"Lily! It's him! Take Harry and run!"

Watching James run to the front door while I turn around with Harry in my arms is the most difficult thing I've ever done. I know he didn't even take his wand, that bloody idiotic, noble, self-sacrificing Git. There are too many steps in this house, I have to reach Harry's room, I stupidly left the run-away bag there.

I can feel the killing curse being cast before the words are even out of the monster's mouth, the telling drop in temperature makes the hair on the back of my neck stand up. My vision blurs with tears as I close the door and put as many wards as I can on it. Harry knows something's wrong, as soon as I put him in his crib he starts crying, for good reason, I think, as the image of James' lifeless body takes precedence in my brain and I drop my arm as the last spell leaves my wand, I turn around and pick the bag up, it's mostly full of photos and irreplaceable memories made up of silvery wispy strands, from both of us.
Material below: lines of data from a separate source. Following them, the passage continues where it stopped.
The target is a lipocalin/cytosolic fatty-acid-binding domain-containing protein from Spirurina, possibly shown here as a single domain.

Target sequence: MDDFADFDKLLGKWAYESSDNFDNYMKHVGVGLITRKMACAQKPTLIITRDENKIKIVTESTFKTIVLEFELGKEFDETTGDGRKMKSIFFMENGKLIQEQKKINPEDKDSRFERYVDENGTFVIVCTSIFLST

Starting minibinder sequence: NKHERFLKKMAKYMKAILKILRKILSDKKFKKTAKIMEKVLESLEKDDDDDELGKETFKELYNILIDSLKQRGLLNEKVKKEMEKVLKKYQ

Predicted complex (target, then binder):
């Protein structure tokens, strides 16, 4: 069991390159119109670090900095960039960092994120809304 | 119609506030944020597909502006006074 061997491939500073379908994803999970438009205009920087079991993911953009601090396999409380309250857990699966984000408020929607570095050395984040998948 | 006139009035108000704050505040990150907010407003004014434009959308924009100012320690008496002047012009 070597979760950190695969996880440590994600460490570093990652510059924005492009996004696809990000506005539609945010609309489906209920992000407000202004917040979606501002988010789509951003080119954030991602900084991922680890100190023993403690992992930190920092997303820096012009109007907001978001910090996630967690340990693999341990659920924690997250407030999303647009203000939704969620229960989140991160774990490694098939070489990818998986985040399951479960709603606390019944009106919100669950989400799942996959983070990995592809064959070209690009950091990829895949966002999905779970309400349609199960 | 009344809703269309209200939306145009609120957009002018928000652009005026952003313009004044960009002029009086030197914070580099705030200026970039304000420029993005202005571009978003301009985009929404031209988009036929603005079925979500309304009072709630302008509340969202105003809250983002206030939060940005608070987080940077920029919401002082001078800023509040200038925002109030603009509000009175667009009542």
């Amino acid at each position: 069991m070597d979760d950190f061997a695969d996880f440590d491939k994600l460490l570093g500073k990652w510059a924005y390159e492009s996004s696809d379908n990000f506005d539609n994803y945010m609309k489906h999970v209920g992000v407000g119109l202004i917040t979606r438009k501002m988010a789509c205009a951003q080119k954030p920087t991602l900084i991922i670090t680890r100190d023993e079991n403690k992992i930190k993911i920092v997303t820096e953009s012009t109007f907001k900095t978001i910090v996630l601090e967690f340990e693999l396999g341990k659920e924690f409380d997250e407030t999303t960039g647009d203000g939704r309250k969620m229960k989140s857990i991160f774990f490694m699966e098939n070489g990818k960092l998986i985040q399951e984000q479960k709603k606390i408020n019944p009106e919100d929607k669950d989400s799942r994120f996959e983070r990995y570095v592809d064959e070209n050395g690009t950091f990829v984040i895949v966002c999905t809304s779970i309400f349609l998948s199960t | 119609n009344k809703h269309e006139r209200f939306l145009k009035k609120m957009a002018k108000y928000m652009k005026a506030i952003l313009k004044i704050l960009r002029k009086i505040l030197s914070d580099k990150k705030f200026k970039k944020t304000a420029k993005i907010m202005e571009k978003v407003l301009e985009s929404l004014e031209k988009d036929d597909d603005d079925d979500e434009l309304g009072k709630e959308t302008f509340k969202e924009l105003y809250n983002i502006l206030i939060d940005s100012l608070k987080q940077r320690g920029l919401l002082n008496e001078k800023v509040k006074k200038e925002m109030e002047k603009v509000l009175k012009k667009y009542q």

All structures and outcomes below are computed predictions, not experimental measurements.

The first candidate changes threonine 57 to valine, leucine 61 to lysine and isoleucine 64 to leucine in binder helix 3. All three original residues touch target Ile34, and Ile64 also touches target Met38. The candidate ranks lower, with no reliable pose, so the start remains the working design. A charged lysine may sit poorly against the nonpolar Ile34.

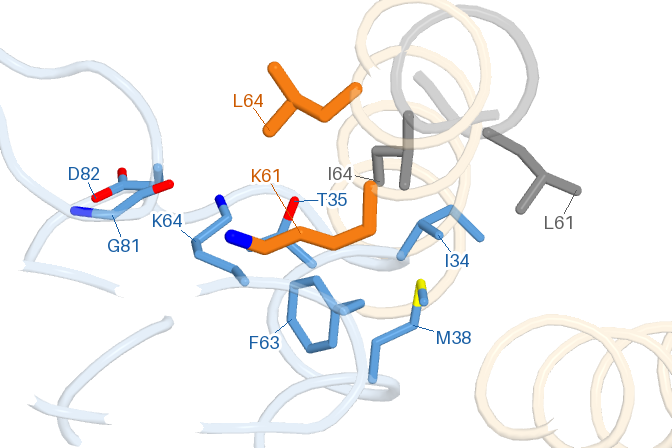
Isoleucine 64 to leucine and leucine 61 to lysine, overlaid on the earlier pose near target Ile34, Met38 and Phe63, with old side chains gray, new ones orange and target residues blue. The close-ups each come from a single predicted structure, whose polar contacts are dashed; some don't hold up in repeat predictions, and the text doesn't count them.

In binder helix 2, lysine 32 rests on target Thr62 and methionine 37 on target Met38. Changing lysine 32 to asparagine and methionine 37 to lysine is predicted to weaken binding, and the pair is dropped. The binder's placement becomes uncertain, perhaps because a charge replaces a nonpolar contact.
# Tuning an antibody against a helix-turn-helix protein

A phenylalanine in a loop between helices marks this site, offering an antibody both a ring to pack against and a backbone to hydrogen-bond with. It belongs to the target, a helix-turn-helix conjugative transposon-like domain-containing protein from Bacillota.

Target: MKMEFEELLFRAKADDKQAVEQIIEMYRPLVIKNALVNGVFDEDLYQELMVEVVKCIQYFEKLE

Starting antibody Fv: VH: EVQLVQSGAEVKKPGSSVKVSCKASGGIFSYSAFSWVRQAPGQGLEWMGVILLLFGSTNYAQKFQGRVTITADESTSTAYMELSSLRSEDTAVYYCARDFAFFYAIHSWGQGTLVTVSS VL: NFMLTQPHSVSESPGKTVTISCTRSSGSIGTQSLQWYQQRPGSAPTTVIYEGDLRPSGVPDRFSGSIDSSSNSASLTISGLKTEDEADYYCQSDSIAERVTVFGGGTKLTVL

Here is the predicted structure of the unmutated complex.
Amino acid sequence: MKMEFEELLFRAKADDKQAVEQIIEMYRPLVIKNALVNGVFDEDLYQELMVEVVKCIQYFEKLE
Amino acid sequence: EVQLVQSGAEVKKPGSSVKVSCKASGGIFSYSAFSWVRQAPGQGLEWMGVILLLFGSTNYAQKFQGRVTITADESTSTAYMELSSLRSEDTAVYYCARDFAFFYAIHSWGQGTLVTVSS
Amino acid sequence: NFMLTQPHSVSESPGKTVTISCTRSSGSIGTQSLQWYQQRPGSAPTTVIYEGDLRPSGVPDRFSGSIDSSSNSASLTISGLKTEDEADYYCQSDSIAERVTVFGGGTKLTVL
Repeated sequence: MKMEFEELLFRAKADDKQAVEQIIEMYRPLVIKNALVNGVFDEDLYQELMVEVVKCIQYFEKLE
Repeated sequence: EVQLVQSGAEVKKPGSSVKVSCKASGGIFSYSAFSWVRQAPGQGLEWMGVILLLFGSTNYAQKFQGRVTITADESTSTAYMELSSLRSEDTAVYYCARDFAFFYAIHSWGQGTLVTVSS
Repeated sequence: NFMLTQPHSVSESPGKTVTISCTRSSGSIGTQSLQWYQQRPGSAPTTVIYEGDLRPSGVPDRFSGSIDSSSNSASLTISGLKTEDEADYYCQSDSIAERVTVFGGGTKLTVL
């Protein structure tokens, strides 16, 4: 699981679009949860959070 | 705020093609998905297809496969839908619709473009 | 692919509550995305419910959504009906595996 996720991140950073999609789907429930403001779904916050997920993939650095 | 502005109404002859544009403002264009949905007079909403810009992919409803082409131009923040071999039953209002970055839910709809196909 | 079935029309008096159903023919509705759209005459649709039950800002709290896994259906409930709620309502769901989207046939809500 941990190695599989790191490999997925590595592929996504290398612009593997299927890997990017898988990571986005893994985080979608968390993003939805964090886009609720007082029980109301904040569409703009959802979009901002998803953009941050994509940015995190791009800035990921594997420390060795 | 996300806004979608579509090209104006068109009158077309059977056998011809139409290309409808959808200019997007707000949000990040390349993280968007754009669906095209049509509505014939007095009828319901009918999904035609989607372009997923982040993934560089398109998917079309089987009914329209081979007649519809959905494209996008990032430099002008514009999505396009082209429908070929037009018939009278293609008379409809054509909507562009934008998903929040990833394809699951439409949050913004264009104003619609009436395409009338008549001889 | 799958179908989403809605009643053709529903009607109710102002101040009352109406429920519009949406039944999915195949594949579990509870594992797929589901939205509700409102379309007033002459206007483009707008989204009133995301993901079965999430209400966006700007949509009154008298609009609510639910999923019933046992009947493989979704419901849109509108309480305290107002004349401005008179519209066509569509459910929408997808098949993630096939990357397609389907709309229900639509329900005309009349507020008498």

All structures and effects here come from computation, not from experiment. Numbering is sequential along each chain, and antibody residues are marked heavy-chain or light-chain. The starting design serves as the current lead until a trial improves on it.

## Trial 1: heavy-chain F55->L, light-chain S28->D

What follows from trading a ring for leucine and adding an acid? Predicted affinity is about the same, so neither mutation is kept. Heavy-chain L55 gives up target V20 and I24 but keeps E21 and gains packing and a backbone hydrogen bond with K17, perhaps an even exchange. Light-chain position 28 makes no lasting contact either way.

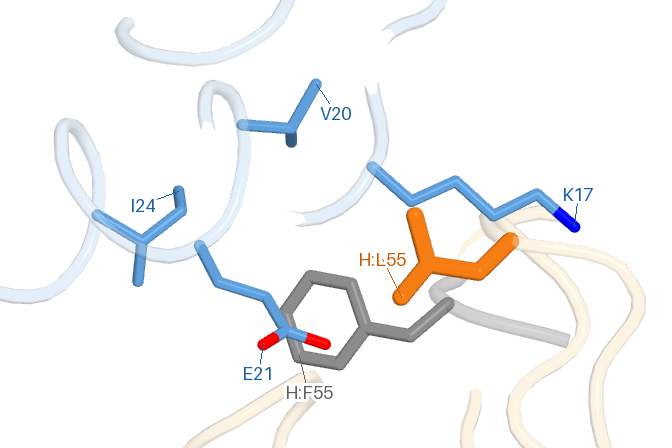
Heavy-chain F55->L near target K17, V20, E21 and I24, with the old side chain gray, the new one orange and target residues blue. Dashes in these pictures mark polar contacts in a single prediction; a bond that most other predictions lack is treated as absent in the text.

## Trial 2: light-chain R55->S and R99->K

I pick Harry up again when I feel the overwhelming power of Tom Riddle starting to break through my hastily cast protections. I spin in place, trying and failing to disapparate. I freeze as my blood starts running cold as ice, the bastard set up anti-apparition wards around the house.

I look into Harry's eyes, he stopped crying when I took him back in my arms.

"I swear you'll be ok, baby."

I put him back in the crib and cast a small numbing charm on his forehead, and, with a loving caress, I flick my wand in the shape of a protection rune. It gets embedded in his forehead, a faint trail of blood starts dripping from it, but Harry resolutely stares up at me. This is the most difficult piece of magic I have ever attempted, but I've got no other choice, I slash my thumb with my wand and press to the scar on my son's forehead, mixing our blood as I start chanting.

"I will never let him kill you, Harry"

Magic starts swivelling around us, I feel my power receding into my son, permeating the scar.

The last of my enchantment on the door fails just as the energy transfer is complete.

"I love you, Harry"

The door gets blasted off its hinges, the cold inhuman voice of Tom riddle rings in my ears, I ignore him.

"Mommy loves you, Harry. Daddy loves you too."

I feel the banishing spell that throws me to the wall, I think I broke my arm as I get up again and put myself in front of the monster.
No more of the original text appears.